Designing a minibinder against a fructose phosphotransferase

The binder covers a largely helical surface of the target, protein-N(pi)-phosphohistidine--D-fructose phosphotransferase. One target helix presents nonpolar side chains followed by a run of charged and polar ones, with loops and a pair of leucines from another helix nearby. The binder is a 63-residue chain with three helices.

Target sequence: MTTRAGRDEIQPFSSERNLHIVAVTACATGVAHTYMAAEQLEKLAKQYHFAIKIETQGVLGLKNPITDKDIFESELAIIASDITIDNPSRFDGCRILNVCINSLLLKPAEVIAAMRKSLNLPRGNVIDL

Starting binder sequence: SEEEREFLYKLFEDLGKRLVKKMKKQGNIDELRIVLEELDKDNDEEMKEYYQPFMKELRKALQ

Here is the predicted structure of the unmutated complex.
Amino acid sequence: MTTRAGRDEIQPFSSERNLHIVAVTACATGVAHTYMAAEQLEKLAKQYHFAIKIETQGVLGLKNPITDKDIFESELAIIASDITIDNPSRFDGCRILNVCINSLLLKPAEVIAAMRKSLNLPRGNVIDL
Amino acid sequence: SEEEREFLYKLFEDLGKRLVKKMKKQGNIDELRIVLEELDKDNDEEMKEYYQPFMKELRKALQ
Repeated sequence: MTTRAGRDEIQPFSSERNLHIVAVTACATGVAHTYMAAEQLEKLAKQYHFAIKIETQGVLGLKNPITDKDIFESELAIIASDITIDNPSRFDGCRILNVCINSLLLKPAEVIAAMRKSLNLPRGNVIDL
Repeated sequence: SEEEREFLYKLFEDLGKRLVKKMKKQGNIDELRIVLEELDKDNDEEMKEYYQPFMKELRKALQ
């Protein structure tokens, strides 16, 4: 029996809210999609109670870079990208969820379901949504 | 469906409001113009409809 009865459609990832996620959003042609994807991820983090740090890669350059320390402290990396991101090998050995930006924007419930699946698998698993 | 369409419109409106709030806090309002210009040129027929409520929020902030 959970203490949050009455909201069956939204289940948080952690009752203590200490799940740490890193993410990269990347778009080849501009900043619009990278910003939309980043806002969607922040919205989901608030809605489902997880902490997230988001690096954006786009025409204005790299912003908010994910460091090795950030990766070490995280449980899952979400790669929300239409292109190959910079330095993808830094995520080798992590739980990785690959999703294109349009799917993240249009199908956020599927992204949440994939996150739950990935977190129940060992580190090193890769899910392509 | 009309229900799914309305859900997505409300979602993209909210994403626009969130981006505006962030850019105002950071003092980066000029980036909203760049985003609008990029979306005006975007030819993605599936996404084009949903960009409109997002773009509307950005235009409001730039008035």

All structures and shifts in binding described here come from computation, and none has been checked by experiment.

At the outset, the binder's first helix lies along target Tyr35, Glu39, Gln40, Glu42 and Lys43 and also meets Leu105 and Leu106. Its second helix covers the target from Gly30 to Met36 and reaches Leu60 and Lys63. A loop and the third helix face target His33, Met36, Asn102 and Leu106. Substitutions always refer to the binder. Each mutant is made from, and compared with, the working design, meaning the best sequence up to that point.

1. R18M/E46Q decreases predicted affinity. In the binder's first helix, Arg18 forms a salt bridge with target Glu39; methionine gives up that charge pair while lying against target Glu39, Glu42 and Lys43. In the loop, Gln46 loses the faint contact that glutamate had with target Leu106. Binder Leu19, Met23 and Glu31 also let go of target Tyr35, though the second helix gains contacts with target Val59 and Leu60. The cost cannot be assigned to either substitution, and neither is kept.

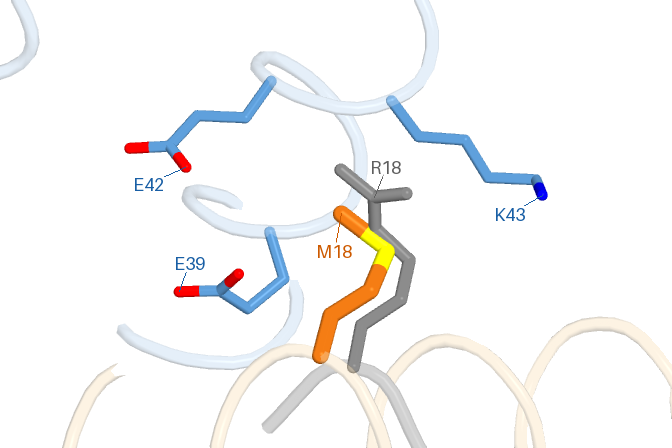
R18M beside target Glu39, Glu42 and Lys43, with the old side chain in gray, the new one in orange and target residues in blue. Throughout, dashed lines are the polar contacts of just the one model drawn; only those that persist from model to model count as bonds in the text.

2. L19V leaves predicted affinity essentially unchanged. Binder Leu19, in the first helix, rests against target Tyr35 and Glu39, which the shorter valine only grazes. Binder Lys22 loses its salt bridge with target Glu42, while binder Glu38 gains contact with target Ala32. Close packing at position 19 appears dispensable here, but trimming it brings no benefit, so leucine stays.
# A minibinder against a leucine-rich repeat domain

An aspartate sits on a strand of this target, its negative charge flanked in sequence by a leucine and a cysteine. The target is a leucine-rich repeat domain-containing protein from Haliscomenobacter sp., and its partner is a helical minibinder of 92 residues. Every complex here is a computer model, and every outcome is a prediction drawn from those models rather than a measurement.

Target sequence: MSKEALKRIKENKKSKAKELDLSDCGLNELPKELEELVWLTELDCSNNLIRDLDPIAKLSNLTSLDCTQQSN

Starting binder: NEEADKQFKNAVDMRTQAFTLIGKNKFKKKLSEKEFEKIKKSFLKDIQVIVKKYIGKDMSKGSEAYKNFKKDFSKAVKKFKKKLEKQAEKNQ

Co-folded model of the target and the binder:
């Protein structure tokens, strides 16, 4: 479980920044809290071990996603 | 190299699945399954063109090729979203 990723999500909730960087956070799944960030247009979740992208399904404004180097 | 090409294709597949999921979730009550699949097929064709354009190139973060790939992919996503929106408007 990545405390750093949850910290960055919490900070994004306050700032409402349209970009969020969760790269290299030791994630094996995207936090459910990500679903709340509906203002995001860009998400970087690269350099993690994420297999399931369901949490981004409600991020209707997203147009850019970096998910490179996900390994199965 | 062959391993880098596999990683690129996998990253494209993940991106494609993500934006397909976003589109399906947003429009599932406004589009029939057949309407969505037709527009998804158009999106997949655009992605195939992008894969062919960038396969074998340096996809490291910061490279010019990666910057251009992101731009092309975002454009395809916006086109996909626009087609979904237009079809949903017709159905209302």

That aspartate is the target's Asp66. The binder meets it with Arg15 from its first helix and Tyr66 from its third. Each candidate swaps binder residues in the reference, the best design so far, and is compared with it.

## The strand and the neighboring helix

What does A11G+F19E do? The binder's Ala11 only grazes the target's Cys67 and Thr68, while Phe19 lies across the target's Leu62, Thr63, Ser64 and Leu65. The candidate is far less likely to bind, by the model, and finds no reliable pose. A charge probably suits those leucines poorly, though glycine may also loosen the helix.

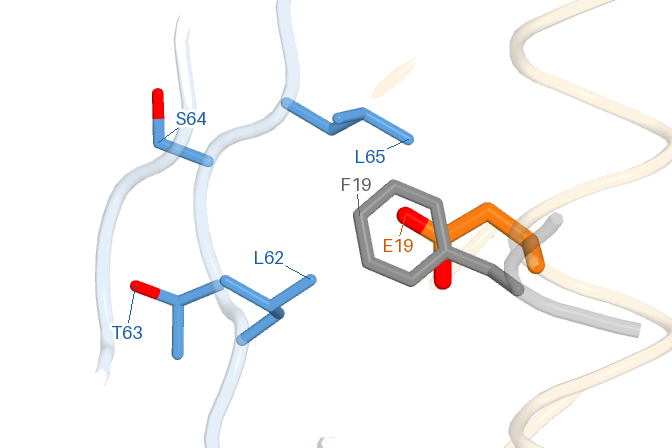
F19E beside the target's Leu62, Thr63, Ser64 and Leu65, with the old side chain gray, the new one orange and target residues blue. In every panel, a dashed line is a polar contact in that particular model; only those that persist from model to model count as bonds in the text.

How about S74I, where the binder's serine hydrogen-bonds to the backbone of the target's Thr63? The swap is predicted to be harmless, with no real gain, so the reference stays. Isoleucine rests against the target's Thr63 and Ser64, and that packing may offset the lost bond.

### What the task requires
Could you write out the whole listing exactly, skipping every picture?

### Task solution
Designing a minibinder against a fructose phosphotransferase

The binder covers a largely helical surface of the target, protein-N(pi)-phosphohistidine--D-fructose phosphotransferase. One target helix presents nonpolar side chains followed by a run of charged and polar ones, with loops and a pair of leucines from another helix nearby. The binder is a 63-residue chain with three helices.

Target sequence: MTTRAGRDEIQPFSSERNLHIVAVTACATGVAHTYMAAEQLEKLAKQYHFAIKIETQGVLGLKNPITDKDIFESELAIIASDITIDNPSRFDGCRILNVCINSLLLKPAEVIAAMRKSLNLPRGNVIDL

Starting binder sequence: SEEEREFLYKLFEDLGKRLVKKMKKQGNIDELRIVLEELDKDNDEEMKEYYQPFMKELRKALQ

Here is the predicted structure of the unmutated complex.
Amino acid sequence: MTTRAGRDEIQPFSSERNLHIVAVTACATGVAHTYMAAEQLEKLAKQYHFAIKIETQGVLGLKNPITDKDIFESELAIIASDITIDNPSRFDGCRILNVCINSLLLKPAEVIAAMRKSLNLPRGNVIDL
Amino acid sequence: SEEEREFLYKLFEDLGKRLVKKMKKQGNIDELRIVLEELDKDNDEEMKEYYQPFMKELRKALQ
Repeated sequence: MTTRAGRDEIQPFSSERNLHIVAVTACATGVAHTYMAAEQLEKLAKQYHFAIKIETQGVLGLKNPITDKDIFESELAIIASDITIDNPSRFDGCRILNVCINSLLLKPAEVIAAMRKSLNLPRGNVIDL
Repeated sequence: SEEEREFLYKLFEDLGKRLVKKMKKQGNIDELRIVLEELDKDNDEEMKEYYQPFMKELRKALQ
């Protein structure tokens, strides 16, 4: 029996809210999609109670870079990208969820379901949504 | 469906409001113009409809 009865459609990832996620959003042609994807991820983090740090890669350059320390402290990396991101090998050995930006924007419930699946698998698993 | 369409419109409106709030806090309002210009040129027929409520929020902030 959970203490949050009455909201069956939204289940948080952690009752203590200490799940740490890193993410990269990347778009080849501009900043619009990278910003939309980043806002969607922040919205989901608030809605489902997880902490997230988001690096954006786009025409204005790299912003908010994910460091090795950030990766070490995280449980899952979400790669929300239409292109190959910079330095993808830094995520080798992590739980990785690959999703294109349009799917993240249009199908956020599927992204949440994939996150739950990935977190129940060992580190090193890769899910392509 | 009309229900799914309305859900997505409300979602993209909210994403626009969130981006505006962030850019105002950071003092980066000029980036909203760049985003609008990029979306005006975007030819993605599936996404084009949903960009409109997002773009509307950005235009409001730039008035």

All structures and shifts in binding described here come from computation, and none has been checked by experiment.

At the outset, the binder's first helix lies along target Tyr35, Glu39, Gln40, Glu42 and Lys43 and also meets Leu105 and Leu106. Its second helix covers the target from Gly30 to Met36 and reaches Leu60 and Lys63. A loop and the third helix face target His33, Met36, Asn102 and Leu106. Substitutions always refer to the binder. Each mutant is made from, and compared with, the working design, meaning the best sequence up to that point.

1. R18M/E46Q decreases predicted affinity. In the binder's first helix, Arg18 forms a salt bridge with target Glu39; methionine gives up that charge pair while lying against target Glu39, Glu42 and Lys43. In the loop, Gln46 loses the faint contact that glutamate had with target Leu106. Binder Leu19, Met23 and Glu31 also let go of target Tyr35, though the second helix gains contacts with target Val59 and Leu60. The cost cannot be assigned to either substitution, and neither is kept.

R18M beside target Glu39, Glu42 and Lys43, with the old side chain in gray, the new one in orange and target residues in blue. Throughout, dashed lines are the polar contacts of just the one model drawn; only those that persist from model to model count as bonds in the text.

2. L19V leaves predicted affinity essentially unchanged. Binder Leu19, in the first helix, rests against target Tyr35 and Glu39, which the shorter valine only grazes. Binder Lys22 loses its salt bridge with target Glu42, while binder Glu38 gains contact with target Ala32. Close packing at position 19 appears dispensable here, but trimming it brings no benefit, so leucine stays.
# A minibinder against a leucine-rich repeat domain

An aspartate sits on a strand of this target, its negative charge flanked in sequence by a leucine and a cysteine. The target is a leucine-rich repeat domain-containing protein from Haliscomenobacter sp., and its partner is a helical minibinder of 92 residues. Every complex here is a computer model, and every outcome is a prediction drawn from those models rather than a measurement.

Target sequence: MSKEALKRIKENKKSKAKELDLSDCGLNELPKELEELVWLTELDCSNNLIRDLDPIAKLSNLTSLDCTQQSN

Starting binder: NEEADKQFKNAVDMRTQAFTLIGKNKFKKKLSEKEFEKIKKSFLKDIQVIVKKYIGKDMSKGSEAYKNFKKDFSKAVKKFKKKLEKQAEKNQ

Co-folded model of the target and the binder:
């Protein structure tokens, strides 16, 4: 479980920044809290071990996603 | 190299699945399954063109090729979203 990723999500909730960087956070799944960030247009979740992208399904404004180097 | 090409294709597949999921979730009550699949097929064709354009190139973060790939992919996503929106408007 990545405390750093949850910290960055919490900070994004306050700032409402349209970009969020969760790269290299030791994630094996995207936090459910990500679903709340509906203002995001860009998400970087690269350099993690994420297999399931369901949490981004409600991020209707997203147009850019970096998910490179996900390994199965 | 062959391993880098596999990683690129996998990253494209993940991106494609993500934006397909976003589109399906947003429009599932406004589009029939057949309407969505037709527009998804158009999106997949655009992605195939992008894969062919960038396969074998340096996809490291910061490279010019990666910057251009992101731009092309975002454009395809916006086109996909626009087609979904237009079809949903017709159905209302």

That aspartate is the target's Asp66. The binder meets it with Arg15 from its first helix and Tyr66 from its third. Each candidate swaps binder residues in the reference, the best design so far, and is compared with it.

## The strand and the neighboring helix

What does A11G+F19E do? The binder's Ala11 only grazes the target's Cys67 and Thr68, while Phe19 lies across the target's Leu62, Thr63, Ser64 and Leu65. The candidate is far less likely to bind, by the model, and finds no reliable pose. A charge probably suits those leucines poorly, though glycine may also loosen the helix.

F19E beside the target's Leu62, Thr63, Ser64 and Leu65, with the old side chain gray, the new one orange and target residues blue. In every panel, a dashed line is a polar contact in that particular model; only those that persist from model to model count as bonds in the text.

How about S74I, where the binder's serine hydrogen-bonds to the backbone of the target's Thr63? The swap is predicted to be harmless, with no real gain, so the reference stays. Isoleucine rests against the target's Thr63 and Ser64, and that packing may offset the lost bond.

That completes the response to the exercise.